Из осветительного имущества в казарме были четыре конюшенных фонаря с выбитыми стеклами, полки с жировыми плошками, прибитые к стене против каждого яруса нар, к стене же прислонен стеллаж — для оружия, в стеллаже том виднелись две-три пары всамделишных русских и финских винтовок, далее белели из досок вырубленные макеты. Как и настоящие винтовки, они пронумерованы и прикручены проволокой к стеллажу, чтоб не стащили на топливо.

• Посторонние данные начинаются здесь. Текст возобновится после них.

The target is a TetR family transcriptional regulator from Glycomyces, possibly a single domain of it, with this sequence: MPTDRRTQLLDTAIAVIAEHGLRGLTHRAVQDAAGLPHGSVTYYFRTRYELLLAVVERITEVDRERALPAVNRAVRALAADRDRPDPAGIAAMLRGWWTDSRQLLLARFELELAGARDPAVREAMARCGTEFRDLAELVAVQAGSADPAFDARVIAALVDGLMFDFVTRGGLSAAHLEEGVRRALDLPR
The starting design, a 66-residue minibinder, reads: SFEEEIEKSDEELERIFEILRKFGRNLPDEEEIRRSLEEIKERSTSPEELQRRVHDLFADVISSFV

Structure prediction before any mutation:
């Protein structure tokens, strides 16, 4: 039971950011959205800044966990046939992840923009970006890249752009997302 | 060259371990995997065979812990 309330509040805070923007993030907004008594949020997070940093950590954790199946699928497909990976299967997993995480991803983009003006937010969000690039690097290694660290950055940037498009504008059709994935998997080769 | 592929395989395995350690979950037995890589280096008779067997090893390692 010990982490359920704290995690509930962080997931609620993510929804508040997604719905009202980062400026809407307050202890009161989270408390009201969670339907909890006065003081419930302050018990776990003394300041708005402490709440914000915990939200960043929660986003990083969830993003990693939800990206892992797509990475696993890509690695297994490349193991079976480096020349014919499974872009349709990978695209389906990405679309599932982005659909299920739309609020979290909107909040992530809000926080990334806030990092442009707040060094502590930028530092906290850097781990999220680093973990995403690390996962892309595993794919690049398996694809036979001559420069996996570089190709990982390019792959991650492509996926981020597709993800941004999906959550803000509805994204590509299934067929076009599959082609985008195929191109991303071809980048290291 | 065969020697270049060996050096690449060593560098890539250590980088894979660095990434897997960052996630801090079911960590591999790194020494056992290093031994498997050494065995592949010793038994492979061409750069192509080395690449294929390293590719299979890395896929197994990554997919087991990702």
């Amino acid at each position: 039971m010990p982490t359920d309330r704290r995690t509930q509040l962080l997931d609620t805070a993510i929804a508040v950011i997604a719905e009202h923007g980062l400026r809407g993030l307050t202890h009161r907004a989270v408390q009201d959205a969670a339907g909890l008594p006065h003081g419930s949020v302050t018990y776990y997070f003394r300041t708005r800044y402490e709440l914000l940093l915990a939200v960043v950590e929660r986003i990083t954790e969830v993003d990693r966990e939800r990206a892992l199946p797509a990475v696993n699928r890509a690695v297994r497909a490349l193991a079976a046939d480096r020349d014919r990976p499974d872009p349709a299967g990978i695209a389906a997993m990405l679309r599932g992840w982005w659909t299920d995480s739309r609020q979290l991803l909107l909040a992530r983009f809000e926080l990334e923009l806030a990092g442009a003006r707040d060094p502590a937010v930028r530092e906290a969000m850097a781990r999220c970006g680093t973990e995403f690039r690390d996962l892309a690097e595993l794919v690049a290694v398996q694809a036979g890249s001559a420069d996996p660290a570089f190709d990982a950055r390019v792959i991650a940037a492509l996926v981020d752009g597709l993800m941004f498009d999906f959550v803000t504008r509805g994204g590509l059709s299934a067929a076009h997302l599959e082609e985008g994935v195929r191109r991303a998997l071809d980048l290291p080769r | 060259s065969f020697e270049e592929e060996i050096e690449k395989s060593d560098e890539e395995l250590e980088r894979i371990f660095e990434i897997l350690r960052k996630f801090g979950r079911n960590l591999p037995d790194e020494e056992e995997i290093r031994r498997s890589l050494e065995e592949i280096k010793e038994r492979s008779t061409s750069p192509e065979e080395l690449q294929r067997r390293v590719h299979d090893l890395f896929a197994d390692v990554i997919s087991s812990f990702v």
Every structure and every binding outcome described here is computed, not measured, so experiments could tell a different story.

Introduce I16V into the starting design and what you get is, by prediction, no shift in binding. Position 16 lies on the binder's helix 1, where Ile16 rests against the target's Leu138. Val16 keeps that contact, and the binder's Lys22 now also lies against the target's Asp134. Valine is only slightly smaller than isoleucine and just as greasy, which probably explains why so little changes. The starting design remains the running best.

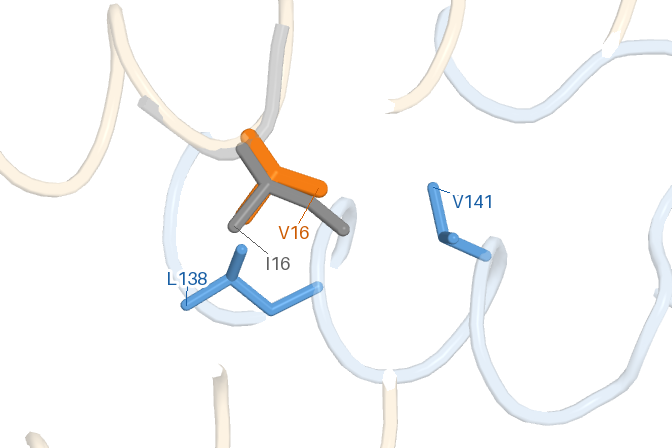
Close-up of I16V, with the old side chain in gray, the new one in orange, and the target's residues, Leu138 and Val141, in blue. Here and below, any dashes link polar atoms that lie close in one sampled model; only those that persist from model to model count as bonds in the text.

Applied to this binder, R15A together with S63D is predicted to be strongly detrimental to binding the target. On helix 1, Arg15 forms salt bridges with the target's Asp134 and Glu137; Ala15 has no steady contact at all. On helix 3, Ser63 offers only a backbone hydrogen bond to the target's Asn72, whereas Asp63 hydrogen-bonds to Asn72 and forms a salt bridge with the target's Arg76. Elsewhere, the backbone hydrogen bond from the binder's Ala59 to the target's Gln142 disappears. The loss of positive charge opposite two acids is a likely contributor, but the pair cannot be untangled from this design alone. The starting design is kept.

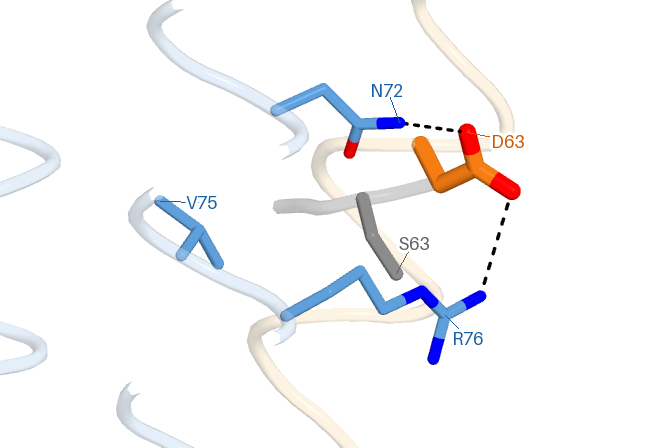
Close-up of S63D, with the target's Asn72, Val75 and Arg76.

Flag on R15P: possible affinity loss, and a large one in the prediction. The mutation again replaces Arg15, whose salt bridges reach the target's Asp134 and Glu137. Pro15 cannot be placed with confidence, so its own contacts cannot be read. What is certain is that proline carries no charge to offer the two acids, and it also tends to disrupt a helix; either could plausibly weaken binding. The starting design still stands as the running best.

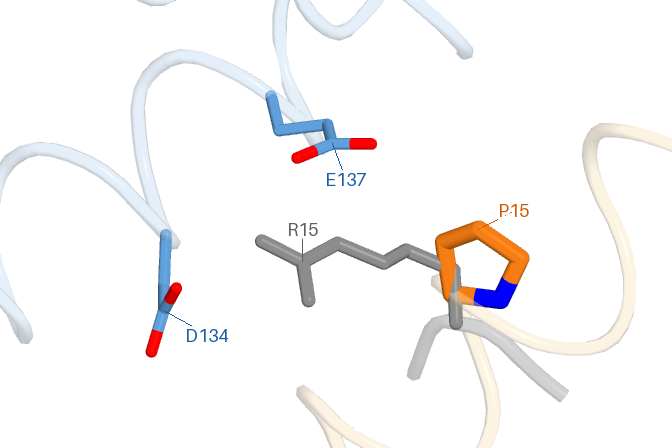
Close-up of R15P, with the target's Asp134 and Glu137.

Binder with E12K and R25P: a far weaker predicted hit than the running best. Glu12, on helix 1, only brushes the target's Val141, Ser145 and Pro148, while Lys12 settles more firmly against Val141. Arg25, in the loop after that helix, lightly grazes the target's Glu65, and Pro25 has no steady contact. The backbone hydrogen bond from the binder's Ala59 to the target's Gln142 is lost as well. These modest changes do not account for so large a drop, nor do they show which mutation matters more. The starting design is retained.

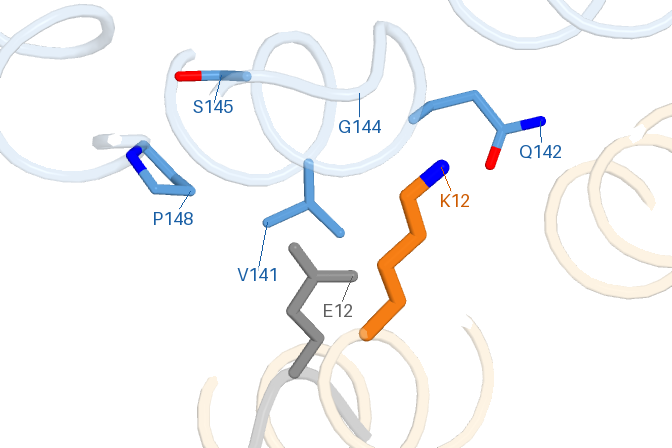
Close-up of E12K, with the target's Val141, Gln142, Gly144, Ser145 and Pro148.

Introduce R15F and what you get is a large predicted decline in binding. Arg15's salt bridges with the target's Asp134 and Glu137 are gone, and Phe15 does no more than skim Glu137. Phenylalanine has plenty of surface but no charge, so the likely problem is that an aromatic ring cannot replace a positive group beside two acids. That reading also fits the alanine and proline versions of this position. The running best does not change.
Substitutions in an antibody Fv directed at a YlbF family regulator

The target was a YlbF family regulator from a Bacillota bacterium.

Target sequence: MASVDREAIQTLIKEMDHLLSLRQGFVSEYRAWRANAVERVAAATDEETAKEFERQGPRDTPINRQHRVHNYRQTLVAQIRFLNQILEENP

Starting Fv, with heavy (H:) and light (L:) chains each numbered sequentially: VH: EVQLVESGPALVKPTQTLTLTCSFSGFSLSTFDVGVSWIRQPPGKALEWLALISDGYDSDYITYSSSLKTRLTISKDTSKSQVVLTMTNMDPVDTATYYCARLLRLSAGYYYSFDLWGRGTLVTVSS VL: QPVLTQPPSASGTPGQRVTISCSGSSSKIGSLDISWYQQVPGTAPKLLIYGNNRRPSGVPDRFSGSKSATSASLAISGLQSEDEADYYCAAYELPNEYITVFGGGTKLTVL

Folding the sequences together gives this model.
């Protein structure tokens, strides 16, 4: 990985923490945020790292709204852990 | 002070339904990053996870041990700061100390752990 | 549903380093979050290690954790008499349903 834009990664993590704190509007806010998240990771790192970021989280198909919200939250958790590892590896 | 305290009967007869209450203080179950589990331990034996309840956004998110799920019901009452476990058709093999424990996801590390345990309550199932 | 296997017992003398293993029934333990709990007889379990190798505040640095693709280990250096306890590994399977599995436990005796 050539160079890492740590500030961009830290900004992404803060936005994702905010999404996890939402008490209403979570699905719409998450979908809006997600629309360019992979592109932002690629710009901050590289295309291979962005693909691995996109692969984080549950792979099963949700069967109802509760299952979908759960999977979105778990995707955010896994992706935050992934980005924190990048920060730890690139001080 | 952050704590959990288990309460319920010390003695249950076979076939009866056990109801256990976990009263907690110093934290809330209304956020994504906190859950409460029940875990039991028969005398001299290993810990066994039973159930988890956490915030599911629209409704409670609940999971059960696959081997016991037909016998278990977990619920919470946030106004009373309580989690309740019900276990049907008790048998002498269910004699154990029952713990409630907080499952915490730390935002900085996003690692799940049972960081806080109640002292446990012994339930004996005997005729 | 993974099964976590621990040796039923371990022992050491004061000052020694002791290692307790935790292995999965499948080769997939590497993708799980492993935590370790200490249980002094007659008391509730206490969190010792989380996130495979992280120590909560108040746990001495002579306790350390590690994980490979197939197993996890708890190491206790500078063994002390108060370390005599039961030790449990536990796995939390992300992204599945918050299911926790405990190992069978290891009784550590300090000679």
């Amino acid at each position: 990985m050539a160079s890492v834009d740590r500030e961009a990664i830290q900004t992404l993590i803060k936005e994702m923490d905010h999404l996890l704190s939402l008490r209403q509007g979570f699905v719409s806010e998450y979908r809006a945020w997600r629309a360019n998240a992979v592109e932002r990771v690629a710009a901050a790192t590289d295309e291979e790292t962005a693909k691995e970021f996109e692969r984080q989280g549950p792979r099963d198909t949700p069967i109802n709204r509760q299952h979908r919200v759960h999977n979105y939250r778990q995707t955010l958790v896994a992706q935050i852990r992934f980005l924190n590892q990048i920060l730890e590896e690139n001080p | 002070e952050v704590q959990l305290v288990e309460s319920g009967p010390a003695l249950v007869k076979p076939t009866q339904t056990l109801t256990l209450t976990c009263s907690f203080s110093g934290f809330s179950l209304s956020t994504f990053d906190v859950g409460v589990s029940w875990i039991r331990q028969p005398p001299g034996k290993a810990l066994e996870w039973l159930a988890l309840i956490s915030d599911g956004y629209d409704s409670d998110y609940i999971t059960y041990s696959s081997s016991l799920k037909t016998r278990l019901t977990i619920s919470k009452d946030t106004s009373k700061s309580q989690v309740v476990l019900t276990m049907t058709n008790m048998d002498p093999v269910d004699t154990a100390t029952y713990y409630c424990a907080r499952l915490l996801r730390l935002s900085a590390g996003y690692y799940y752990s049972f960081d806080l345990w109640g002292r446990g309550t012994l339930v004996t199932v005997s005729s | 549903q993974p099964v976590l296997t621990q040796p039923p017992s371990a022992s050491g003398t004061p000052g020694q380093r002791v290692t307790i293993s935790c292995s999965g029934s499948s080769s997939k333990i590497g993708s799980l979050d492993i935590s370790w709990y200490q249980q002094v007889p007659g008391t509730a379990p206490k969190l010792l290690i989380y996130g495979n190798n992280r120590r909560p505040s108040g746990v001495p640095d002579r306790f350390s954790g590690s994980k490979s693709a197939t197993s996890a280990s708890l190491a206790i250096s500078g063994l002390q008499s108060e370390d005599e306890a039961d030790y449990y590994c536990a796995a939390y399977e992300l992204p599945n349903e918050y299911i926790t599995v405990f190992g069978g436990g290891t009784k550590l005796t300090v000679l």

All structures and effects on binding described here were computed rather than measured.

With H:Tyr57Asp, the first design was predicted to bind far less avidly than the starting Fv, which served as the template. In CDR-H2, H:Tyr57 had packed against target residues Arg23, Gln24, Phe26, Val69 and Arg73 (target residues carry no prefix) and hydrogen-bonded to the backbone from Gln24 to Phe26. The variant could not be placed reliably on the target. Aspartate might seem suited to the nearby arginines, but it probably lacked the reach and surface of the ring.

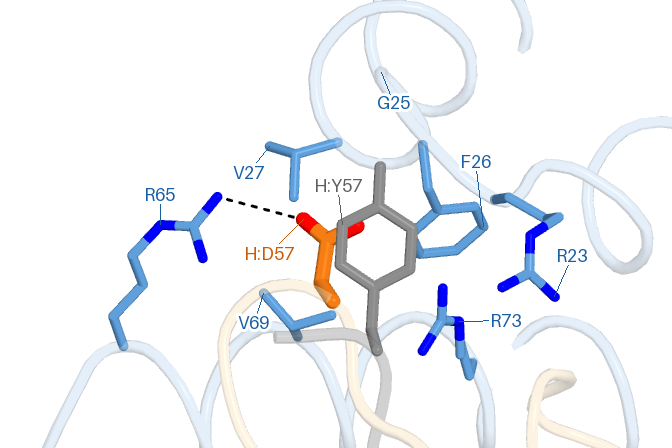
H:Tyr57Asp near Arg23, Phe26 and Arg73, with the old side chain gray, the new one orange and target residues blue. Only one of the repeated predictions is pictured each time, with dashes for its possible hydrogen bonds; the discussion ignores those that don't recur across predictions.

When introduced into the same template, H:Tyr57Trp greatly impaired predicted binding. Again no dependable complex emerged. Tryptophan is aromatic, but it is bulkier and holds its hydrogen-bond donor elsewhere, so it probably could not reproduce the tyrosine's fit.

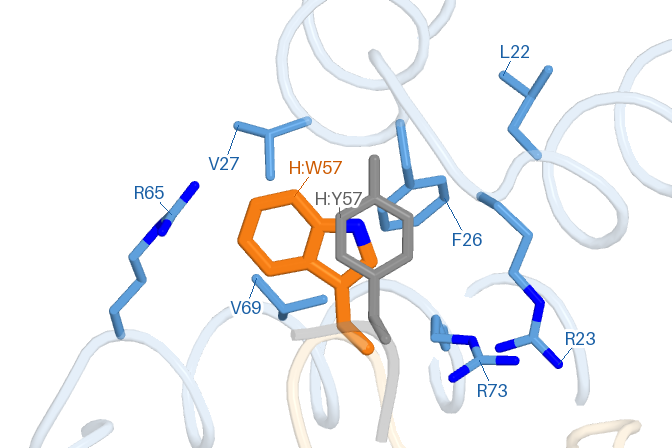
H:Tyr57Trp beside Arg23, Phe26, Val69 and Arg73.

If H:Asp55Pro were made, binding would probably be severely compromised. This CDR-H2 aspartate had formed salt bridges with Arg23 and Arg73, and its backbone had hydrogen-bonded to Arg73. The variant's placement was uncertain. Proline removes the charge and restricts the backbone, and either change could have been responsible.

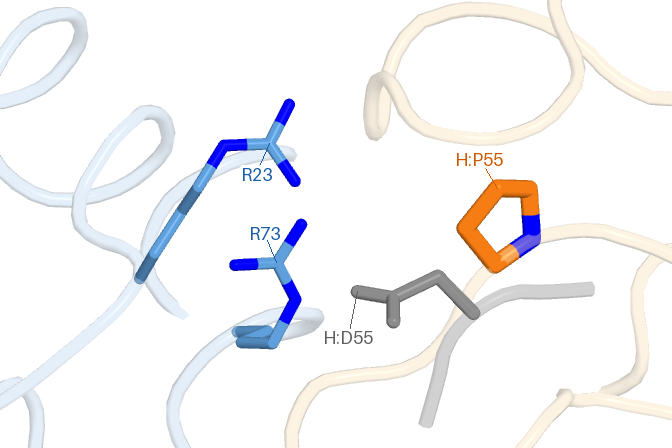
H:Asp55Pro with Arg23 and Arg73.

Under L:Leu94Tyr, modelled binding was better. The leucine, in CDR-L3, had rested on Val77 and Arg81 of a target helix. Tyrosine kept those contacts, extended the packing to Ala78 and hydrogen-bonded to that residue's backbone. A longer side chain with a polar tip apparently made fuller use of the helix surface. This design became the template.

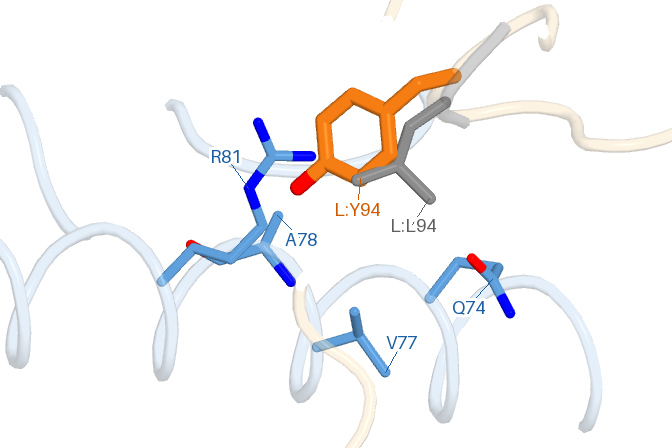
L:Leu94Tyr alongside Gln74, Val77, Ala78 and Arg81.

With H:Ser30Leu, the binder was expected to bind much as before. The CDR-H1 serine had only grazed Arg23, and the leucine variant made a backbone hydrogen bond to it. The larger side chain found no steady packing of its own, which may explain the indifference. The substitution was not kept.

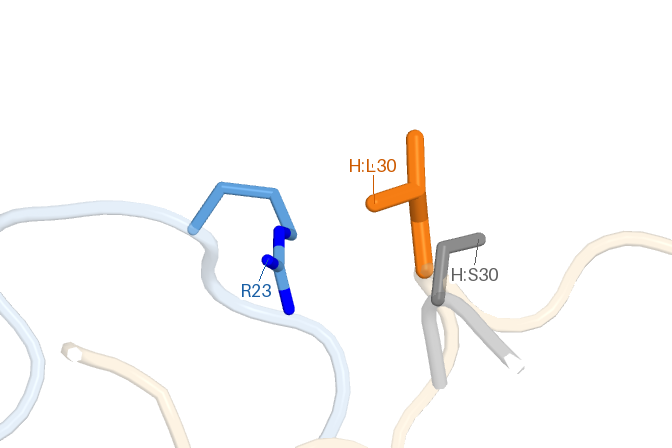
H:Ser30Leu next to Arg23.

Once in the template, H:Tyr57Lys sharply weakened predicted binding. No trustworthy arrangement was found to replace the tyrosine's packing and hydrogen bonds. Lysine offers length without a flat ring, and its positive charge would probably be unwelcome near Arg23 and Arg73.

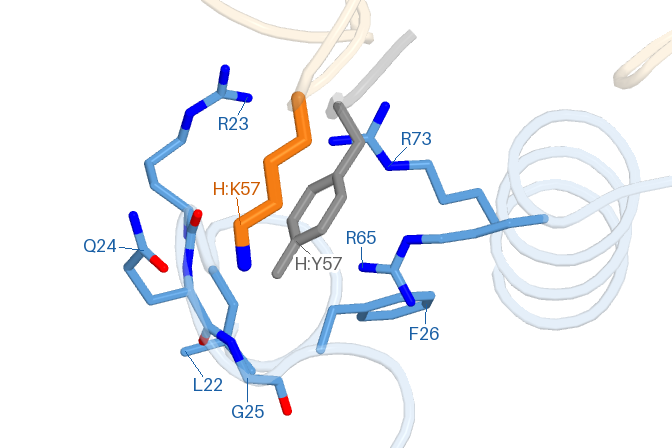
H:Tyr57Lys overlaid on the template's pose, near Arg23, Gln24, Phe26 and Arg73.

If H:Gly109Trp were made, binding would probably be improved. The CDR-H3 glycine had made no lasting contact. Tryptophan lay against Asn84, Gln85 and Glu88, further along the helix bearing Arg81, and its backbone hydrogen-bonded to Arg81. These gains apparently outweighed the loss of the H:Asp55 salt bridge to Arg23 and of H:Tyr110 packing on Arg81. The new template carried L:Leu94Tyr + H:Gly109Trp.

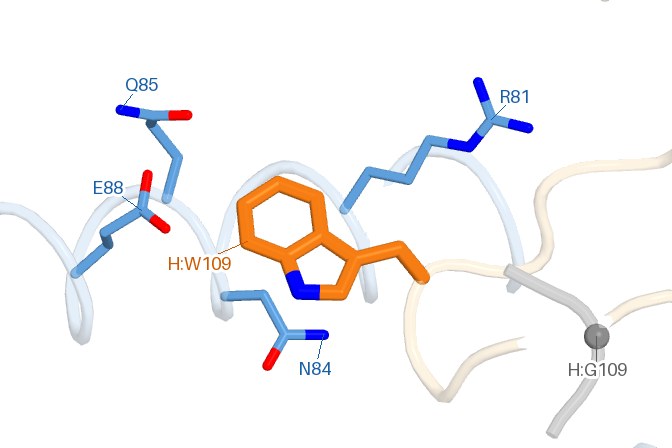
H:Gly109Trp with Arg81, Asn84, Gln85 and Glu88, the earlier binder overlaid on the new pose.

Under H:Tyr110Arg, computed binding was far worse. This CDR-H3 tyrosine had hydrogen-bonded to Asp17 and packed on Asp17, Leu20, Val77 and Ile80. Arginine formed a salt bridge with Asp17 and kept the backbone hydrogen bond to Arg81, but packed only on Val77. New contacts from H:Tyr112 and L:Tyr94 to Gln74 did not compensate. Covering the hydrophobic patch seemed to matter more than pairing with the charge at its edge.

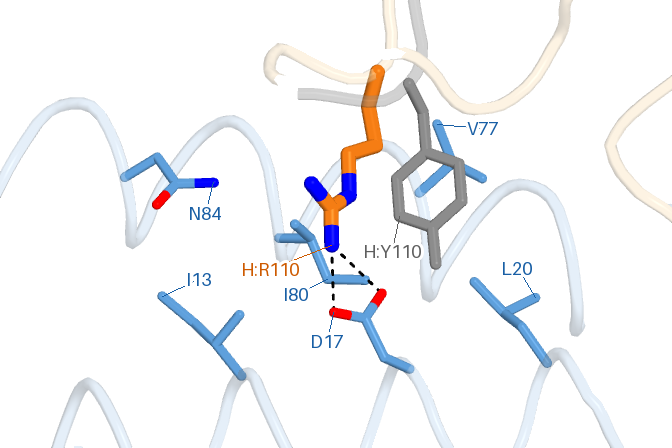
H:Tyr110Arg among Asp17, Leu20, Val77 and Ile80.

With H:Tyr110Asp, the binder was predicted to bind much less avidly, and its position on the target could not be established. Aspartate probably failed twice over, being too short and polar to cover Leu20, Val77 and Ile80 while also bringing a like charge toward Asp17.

Выход из казармы увенчан дощатыми, толсто обмерзшими воротами, к ним пристройки: по левую руку — каптерка ротного старшины Шпатора, зорко оберегающего необременительное ротное имущество, справа — комната дневальных с отдельной железной печью, подле которой всегда имелось топливо, потому как дежурка употреблялась для индивидуального осмотра контингента роты по форме двадцать, а также для свиданий с родными, которые отчего-то ни разу еще сюда не приезжали, ну и вообще для всяких разных нужд и надобностей.